##### Source material #####
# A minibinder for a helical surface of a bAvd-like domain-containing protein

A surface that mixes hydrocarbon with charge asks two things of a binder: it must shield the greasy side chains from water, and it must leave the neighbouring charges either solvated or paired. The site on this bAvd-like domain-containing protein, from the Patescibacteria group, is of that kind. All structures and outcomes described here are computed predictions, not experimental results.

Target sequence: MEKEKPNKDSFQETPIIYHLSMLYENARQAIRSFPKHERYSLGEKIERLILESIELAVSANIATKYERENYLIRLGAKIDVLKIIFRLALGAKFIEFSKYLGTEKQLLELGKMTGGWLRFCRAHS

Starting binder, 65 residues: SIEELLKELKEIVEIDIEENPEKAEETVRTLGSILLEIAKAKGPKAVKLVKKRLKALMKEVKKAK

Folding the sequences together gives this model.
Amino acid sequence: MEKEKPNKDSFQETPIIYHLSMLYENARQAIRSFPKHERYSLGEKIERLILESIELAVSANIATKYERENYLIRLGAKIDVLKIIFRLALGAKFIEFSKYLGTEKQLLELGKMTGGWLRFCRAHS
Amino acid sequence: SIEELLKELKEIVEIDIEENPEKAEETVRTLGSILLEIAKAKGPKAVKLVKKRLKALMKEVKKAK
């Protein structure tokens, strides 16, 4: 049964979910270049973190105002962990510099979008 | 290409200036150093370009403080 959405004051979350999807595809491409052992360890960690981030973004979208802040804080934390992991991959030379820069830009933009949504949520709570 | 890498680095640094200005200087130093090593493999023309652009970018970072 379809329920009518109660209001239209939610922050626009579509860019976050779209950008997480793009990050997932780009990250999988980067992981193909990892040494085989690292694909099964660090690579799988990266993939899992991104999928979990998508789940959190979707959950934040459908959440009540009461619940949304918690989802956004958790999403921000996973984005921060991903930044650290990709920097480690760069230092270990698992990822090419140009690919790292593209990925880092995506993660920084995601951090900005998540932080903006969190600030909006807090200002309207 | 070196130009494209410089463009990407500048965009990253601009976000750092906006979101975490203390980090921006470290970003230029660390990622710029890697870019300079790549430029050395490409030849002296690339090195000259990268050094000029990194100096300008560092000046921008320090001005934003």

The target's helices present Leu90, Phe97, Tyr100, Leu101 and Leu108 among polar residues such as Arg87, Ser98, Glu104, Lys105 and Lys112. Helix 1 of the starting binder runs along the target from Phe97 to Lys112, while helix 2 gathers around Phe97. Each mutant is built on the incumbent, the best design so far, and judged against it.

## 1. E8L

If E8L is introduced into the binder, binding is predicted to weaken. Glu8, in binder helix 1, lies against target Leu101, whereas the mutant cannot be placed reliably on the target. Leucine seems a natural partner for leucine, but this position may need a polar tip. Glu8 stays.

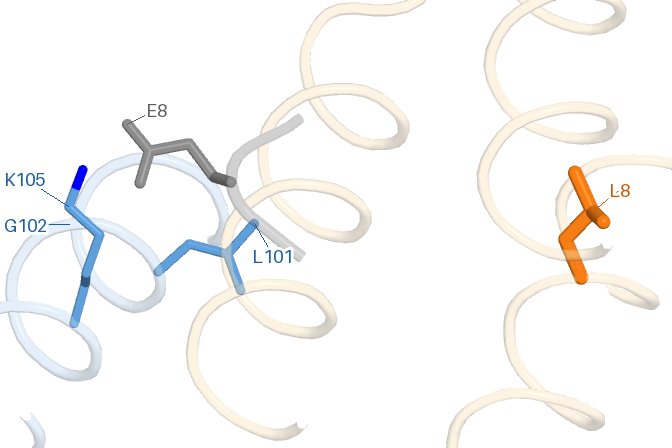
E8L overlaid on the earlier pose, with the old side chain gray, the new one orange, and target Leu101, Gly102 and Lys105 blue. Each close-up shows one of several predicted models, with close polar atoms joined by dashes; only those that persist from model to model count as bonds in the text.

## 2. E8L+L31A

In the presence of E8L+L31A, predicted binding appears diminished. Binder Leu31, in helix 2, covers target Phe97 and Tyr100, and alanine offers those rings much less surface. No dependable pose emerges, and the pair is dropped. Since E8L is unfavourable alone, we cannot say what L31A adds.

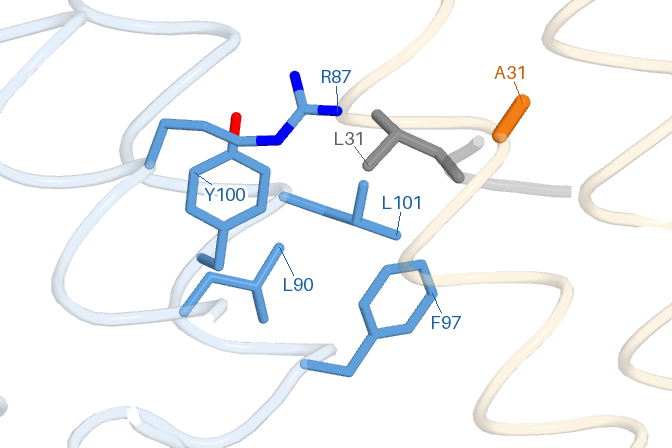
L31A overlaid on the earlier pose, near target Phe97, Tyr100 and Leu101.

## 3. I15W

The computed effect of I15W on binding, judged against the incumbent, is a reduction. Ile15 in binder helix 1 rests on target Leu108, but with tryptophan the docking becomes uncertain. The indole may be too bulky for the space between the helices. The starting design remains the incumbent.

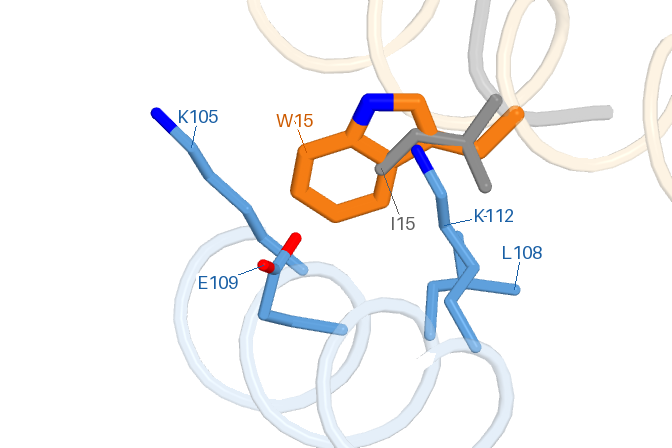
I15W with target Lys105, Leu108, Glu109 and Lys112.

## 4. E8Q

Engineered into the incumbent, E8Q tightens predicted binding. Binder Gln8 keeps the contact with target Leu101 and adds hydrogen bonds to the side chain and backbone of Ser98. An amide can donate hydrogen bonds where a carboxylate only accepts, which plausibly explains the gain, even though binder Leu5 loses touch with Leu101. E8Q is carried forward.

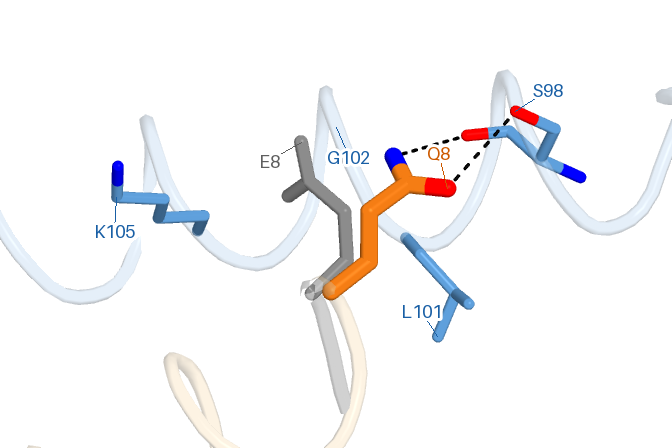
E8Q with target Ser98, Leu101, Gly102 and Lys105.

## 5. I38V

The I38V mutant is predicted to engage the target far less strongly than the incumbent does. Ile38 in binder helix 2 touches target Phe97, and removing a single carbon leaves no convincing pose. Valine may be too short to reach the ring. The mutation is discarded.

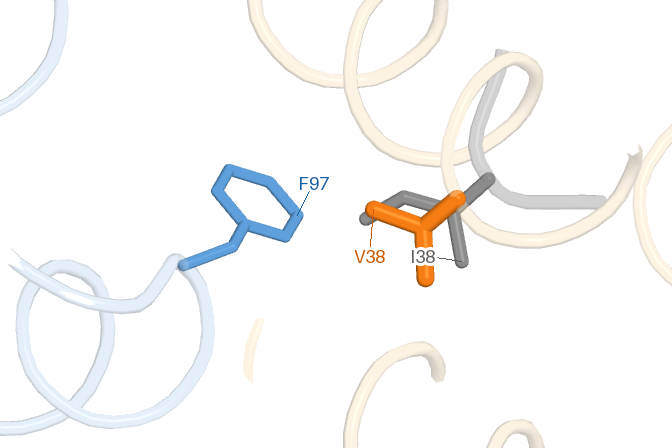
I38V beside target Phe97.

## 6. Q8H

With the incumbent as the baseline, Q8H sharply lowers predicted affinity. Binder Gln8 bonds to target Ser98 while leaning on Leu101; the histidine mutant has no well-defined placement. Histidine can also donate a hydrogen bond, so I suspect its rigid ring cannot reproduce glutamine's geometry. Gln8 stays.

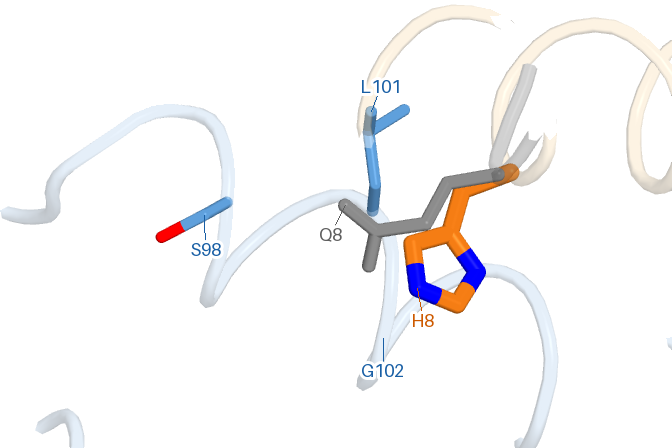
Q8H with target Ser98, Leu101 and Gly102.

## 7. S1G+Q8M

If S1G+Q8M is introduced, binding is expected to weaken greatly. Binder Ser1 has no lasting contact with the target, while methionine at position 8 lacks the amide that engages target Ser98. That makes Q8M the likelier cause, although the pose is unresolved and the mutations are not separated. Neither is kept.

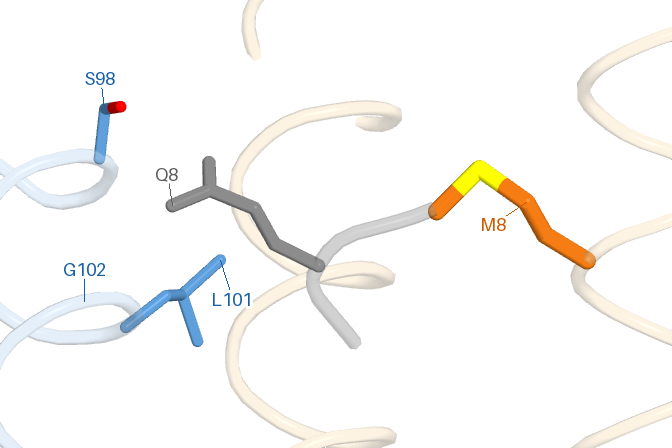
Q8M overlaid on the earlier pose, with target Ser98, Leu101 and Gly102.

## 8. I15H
#####
Required work: Give back each entry verbatim but drop its pictures.

Answer to this problem:
# A minibinder for a helical surface of a bAvd-like domain-containing protein

A surface that mixes hydrocarbon with charge asks two things of a binder: it must shield the greasy side chains from water, and it must leave the neighbouring charges either solvated or paired. The site on this bAvd-like domain-containing protein, from the Patescibacteria group, is of that kind. All structures and outcomes described here are computed predictions, not experimental results.

Target sequence: MEKEKPNKDSFQETPIIYHLSMLYENARQAIRSFPKHERYSLGEKIERLILESIELAVSANIATKYERENYLIRLGAKIDVLKIIFRLALGAKFIEFSKYLGTEKQLLELGKMTGGWLRFCRAHS

Starting binder, 65 residues: SIEELLKELKEIVEIDIEENPEKAEETVRTLGSILLEIAKAKGPKAVKLVKKRLKALMKEVKKAK

Folding the sequences together gives this model.
Amino acid sequence: MEKEKPNKDSFQETPIIYHLSMLYENARQAIRSFPKHERYSLGEKIERLILESIELAVSANIATKYERENYLIRLGAKIDVLKIIFRLALGAKFIEFSKYLGTEKQLLELGKMTGGWLRFCRAHS
Amino acid sequence: SIEELLKELKEIVEIDIEENPEKAEETVRTLGSILLEIAKAKGPKAVKLVKKRLKALMKEVKKAK
């Protein structure tokens, strides 16, 4: 049964979910270049973190105002962990510099979008 | 290409200036150093370009403080 959405004051979350999807595809491409052992360890960690981030973004979208802040804080934390992991991959030379820069830009933009949504949520709570 | 890498680095640094200005200087130093090593493999023309652009970018970072 379809329920009518109660209001239209939610922050626009579509860019976050779209950008997480793009990050997932780009990250999988980067992981193909990892040494085989690292694909099964660090690579799988990266993939899992991104999928979990998508789940959190979707959950934040459908959440009540009461619940949304918690989802956004958790999403921000996973984005921060991903930044650290990709920097480690760069230092270990698992990822090419140009690919790292593209990925880092995506993660920084995601951090900005998540932080903006969190600030909006807090200002309207 | 070196130009494209410089463009990407500048965009990253601009976000750092906006979101975490203390980090921006470290970003230029660390990622710029890697870019300079790549430029050395490409030849002296690339090195000259990268050094000029990194100096300008560092000046921008320090001005934003």

The target's helices present Leu90, Phe97, Tyr100, Leu101 and Leu108 among polar residues such as Arg87, Ser98, Glu104, Lys105 and Lys112. Helix 1 of the starting binder runs along the target from Phe97 to Lys112, while helix 2 gathers around Phe97. Each mutant is built on the incumbent, the best design so far, and judged against it.

## 1. E8L

If E8L is introduced into the binder, binding is predicted to weaken. Glu8, in binder helix 1, lies against target Leu101, whereas the mutant cannot be placed reliably on the target. Leucine seems a natural partner for leucine, but this position may need a polar tip. Glu8 stays.

E8L overlaid on the earlier pose, with the old side chain gray, the new one orange, and target Leu101, Gly102 and Lys105 blue. Each close-up shows one of several predicted models, with close polar atoms joined by dashes; only those that persist from model to model count as bonds in the text.

## 2. E8L+L31A

In the presence of E8L+L31A, predicted binding appears diminished. Binder Leu31, in helix 2, covers target Phe97 and Tyr100, and alanine offers those rings much less surface. No dependable pose emerges, and the pair is dropped. Since E8L is unfavourable alone, we cannot say what L31A adds.

L31A overlaid on the earlier pose, near target Phe97, Tyr100 and Leu101.

## 3. I15W

The computed effect of I15W on binding, judged against the incumbent, is a reduction. Ile15 in binder helix 1 rests on target Leu108, but with tryptophan the docking becomes uncertain. The indole may be too bulky for the space between the helices. The starting design remains the incumbent.

I15W with target Lys105, Leu108, Glu109 and Lys112.

## 4. E8Q

Engineered into the incumbent, E8Q tightens predicted binding. Binder Gln8 keeps the contact with target Leu101 and adds hydrogen bonds to the side chain and backbone of Ser98. An amide can donate hydrogen bonds where a carboxylate only accepts, which plausibly explains the gain, even though binder Leu5 loses touch with Leu101. E8Q is carried forward.

E8Q with target Ser98, Leu101, Gly102 and Lys105.

## 5. I38V

The I38V mutant is predicted to engage the target far less strongly than the incumbent does. Ile38 in binder helix 2 touches target Phe97, and removing a single carbon leaves no convincing pose. Valine may be too short to reach the ring. The mutation is discarded.

I38V beside target Phe97.

## 6. Q8H

With the incumbent as the baseline, Q8H sharply lowers predicted affinity. Binder Gln8 bonds to target Ser98 while leaning on Leu101; the histidine mutant has no well-defined placement. Histidine can also donate a hydrogen bond, so I suspect its rigid ring cannot reproduce glutamine's geometry. Gln8 stays.

Q8H with target Ser98, Leu101 and Gly102.

## 7. S1G+Q8M

If S1G+Q8M is introduced, binding is expected to weaken greatly. Binder Ser1 has no lasting contact with the target, while methionine at position 8 lacks the amide that engages target Ser98. That makes Q8M the likelier cause, although the pose is unresolved and the mutations are not separated. Neither is kept.

Q8M overlaid on the earlier pose, with target Ser98, Leu101 and Gly102.

## 8. I15H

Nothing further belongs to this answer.